Tortricidrosis inclusa Skalski, 1973

Tortricidrosis inclusa Skalski, 1973 View in CoL

Excavation locality and depository: MNHU Berlin (Holotype: MB L-10=LEP.SUCC.133/AWS)/ Baltic Region (Baltic Amber, Prussian Fm.)/Lutetian, Middle Eocene. The amber collection of C. and H.W. Hoffeins includes a male tortricid moth in Baltic Amber (nr. 1649/3 coll. C. & H.W. Hoffeins (Hamburg) Baltic Region (Baltic Amber, Prussian Fm.)/ Lutetian, Middle Eocene) that WM suspects is conspecific with the holotype of T. inclusa . He simultaneously compared the two specimens under a dissecting scope at MNHU and could find no differences, except in forewing length, which is slightly larger in the specimen from the Hoffeins collection. Based on their morphological similarity and their comparable age, it is possible, that the two fossils are conspecific ( Figs 1 View FIGURE 1 a–f.). In the absence of morphological characters to separate or diagnose the two, we treat them as conspecific.

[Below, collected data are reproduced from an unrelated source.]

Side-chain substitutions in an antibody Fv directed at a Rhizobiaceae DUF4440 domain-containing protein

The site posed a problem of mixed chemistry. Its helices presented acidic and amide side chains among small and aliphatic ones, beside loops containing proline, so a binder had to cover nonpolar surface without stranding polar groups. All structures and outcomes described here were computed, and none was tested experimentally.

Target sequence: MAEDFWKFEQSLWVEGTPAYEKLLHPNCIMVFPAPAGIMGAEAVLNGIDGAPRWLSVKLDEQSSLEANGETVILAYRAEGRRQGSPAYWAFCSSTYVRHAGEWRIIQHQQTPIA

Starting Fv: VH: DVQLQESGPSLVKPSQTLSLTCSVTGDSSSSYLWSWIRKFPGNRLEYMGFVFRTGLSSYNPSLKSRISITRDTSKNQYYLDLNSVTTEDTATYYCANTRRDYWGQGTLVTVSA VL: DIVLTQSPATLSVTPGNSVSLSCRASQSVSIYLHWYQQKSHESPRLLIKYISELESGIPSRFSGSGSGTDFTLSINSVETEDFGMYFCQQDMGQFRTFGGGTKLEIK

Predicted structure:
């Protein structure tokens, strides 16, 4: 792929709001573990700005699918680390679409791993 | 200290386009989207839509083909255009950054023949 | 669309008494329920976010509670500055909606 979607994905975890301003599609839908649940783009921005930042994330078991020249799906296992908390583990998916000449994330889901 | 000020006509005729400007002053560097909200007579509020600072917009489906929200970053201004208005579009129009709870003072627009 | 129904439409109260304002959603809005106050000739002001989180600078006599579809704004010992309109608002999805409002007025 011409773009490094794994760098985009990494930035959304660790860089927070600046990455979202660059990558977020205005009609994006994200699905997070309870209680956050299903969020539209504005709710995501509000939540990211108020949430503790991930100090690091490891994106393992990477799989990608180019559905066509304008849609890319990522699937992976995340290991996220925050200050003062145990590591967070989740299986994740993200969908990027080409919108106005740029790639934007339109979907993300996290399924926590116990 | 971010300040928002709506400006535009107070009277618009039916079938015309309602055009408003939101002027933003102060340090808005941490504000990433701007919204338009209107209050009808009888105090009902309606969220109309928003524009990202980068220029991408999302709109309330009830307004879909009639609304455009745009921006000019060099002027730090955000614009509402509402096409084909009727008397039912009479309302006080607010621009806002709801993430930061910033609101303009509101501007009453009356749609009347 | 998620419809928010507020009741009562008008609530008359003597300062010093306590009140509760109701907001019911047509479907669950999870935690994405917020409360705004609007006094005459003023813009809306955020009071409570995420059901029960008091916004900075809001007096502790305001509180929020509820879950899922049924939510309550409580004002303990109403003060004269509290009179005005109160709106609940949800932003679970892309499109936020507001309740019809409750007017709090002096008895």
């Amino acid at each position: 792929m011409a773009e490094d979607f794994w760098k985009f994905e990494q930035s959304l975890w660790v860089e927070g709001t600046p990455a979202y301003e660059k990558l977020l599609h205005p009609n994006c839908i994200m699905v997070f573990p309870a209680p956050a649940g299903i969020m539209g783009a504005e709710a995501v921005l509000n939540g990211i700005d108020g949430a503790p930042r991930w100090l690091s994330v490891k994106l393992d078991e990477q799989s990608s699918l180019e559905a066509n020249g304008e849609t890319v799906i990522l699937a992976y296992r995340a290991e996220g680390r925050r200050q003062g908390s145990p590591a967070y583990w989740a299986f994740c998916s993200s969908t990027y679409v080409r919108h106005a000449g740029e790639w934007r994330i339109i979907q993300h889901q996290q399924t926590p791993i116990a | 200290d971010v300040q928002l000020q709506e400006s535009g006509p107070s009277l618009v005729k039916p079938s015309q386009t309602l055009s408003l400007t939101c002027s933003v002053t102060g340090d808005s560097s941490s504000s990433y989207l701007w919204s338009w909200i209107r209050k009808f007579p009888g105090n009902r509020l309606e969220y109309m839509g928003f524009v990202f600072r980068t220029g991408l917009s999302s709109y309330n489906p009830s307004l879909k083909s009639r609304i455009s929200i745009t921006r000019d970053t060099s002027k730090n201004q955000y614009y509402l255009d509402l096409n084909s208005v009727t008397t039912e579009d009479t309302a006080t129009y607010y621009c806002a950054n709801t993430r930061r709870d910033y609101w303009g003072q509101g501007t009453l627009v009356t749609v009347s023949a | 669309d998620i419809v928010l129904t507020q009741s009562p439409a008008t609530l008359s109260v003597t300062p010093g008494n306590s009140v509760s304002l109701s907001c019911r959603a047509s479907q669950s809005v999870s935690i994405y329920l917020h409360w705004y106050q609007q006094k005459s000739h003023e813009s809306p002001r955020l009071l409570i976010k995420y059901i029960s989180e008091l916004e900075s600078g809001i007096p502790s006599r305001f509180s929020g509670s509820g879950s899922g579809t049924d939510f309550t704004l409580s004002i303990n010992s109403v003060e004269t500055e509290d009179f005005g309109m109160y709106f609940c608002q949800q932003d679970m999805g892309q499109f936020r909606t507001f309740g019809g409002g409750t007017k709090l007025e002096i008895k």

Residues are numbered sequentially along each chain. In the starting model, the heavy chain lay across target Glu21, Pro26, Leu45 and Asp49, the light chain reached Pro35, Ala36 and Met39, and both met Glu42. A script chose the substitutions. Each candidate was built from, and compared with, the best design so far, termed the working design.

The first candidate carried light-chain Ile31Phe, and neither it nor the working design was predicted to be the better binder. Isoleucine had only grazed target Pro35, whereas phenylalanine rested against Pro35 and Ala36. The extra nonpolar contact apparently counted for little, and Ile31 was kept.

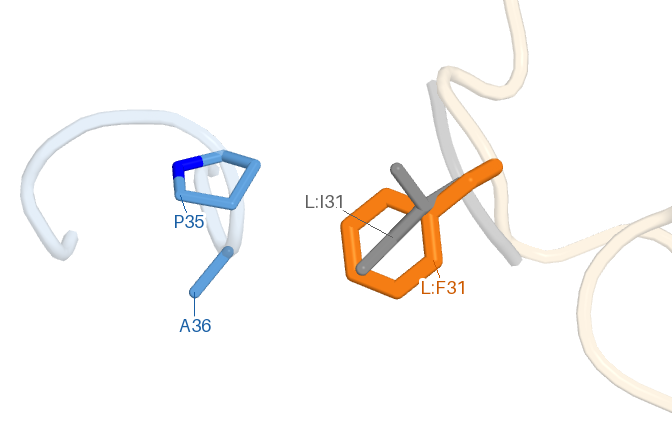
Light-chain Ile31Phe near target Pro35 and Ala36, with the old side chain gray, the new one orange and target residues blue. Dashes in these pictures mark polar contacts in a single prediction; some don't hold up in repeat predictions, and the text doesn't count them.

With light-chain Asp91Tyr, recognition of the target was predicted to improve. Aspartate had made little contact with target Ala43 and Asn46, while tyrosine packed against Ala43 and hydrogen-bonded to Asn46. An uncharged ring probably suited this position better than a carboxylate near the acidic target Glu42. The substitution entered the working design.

Published illustrations of holotype: Skalski 1973: 339, figs 1–5 (photographs and drawings).

Condition: The holotype is in a rectangular block (10 × 17 × 4 mm) of amber attached to a microscope slide. It is an adult male moth, forewing length 5.1 mm. The head, thorax and part of the wings are partly covered in a white substance that makes observation of details difficult. The wings are partly folded, and the veins are only partly visible. The fossil moth has retained some of its wing pattern, which is rare in fossils of Lepidoptera .

The specimen in the C. & H.W. Hoffeins collection is much better preserved than the holotype and reveals several characters that are unobservable in the holotype. It is also a male, and the right wings are perfectly spread, showing a fairly complete forewing pattern ( Fig. 1a View FIGURE 1 ).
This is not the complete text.